Not the shaded table by the pool
where I point out a hummingbird eating nectar
and my son asks, “You mean like I eat pizza?”
Not the tent—stuffed in a corner
of the garage—I slept in many summers ago
while biking across the country, once in a horse
pasture in Virginia, another time in the
parking lot of a Pentecostal Church deep
in Appalachia, cement still fiery-hot at midnight.

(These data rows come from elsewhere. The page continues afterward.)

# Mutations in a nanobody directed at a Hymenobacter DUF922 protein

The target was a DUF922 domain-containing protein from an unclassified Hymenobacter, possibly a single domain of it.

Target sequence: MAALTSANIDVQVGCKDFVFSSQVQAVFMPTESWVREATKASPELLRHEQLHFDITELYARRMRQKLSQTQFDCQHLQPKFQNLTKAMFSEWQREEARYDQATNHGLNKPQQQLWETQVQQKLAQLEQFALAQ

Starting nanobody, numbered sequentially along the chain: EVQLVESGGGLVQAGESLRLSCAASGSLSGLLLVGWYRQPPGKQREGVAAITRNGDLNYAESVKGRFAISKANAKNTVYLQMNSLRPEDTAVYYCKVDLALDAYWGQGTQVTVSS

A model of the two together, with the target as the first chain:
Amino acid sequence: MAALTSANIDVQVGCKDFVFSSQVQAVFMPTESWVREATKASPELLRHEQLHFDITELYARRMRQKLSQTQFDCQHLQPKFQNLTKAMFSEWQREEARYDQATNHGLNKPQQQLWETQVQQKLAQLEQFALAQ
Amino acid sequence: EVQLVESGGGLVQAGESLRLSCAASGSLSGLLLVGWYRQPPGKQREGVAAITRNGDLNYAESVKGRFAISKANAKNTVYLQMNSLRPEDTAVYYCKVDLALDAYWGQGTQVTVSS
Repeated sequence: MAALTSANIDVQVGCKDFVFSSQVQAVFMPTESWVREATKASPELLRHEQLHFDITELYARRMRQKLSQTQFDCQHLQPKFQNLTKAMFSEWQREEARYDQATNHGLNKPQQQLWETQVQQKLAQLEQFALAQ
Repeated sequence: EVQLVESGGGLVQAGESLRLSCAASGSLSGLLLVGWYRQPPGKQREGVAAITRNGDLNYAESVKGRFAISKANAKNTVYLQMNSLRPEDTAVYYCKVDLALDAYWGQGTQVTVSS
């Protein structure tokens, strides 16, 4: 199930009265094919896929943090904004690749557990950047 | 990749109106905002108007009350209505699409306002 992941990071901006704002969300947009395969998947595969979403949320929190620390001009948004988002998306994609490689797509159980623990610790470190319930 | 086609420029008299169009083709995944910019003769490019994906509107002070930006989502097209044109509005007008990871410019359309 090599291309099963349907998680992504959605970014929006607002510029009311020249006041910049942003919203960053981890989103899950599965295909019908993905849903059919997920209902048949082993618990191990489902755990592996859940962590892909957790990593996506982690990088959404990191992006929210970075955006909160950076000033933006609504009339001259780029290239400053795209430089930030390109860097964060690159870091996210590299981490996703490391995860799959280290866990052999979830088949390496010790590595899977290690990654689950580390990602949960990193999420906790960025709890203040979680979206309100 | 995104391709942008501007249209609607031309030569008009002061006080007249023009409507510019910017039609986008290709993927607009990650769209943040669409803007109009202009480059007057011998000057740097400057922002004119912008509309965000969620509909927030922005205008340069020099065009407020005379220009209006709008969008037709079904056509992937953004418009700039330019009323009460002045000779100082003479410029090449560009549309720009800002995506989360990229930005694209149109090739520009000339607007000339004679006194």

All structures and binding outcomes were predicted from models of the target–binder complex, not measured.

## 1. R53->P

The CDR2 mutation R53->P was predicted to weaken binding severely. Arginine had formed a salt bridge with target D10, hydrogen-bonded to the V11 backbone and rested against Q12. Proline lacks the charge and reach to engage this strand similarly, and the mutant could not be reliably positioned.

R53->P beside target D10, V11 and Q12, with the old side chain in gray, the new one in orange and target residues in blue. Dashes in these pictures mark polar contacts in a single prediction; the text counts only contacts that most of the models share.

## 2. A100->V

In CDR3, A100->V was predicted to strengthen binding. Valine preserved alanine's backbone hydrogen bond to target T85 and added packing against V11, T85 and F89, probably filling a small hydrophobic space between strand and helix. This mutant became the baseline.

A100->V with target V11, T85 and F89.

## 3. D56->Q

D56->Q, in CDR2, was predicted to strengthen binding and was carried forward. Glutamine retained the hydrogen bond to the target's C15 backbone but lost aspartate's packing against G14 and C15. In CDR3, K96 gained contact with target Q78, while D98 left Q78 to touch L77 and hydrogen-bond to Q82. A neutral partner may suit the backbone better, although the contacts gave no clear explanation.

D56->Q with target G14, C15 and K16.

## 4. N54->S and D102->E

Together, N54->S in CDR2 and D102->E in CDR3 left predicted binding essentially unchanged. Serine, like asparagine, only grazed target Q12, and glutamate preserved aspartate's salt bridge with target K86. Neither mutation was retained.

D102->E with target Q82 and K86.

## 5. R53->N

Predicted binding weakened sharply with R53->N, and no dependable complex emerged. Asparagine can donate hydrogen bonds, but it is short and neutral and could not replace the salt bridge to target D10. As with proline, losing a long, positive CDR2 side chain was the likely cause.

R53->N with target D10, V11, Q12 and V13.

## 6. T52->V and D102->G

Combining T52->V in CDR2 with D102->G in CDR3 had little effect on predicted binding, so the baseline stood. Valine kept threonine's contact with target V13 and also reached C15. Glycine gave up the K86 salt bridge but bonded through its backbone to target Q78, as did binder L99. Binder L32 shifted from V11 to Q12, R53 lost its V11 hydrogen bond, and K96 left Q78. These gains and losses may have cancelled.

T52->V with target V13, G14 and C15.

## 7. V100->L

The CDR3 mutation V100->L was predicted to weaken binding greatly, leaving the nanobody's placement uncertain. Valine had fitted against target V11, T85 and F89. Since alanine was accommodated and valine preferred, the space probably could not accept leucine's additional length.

Not the Swiss Alps where we honeymooned,
dipping chocolate in our espressos as the dew
lifted and snow-capped peaks blinded us.
Not the bow of a ship in Glacier Bay, back when
it still had glaciers, when I could watch an iceberg crumble
and feel not fear, but awe.
Not the Estación de tren de Granada,
where Eva and I spent hours passing notes
the way star-crossed lovers destined to part ways
pass notes: ostentatiously, confusing depth of feeling
with profundity.
Not the plazas of Montmartre, where everything is beautiful—
the Parisian sunset, the sweaty tourists taking photos
of the Moulin Rouge, the unkempt painters
who speak hopefully of the greats, how their genius
was but posthumously acknowledged.
No, the ideal spot for writing poetry is here, Terminal 5
at LAX, surprisingly uncrowded for Labor Day, parents
shushing hungry toddlers, a tattooed woman in sandals
running to catch her flight, and me, hungry too,
thinking if it all ended here, my God, what a life it’s been.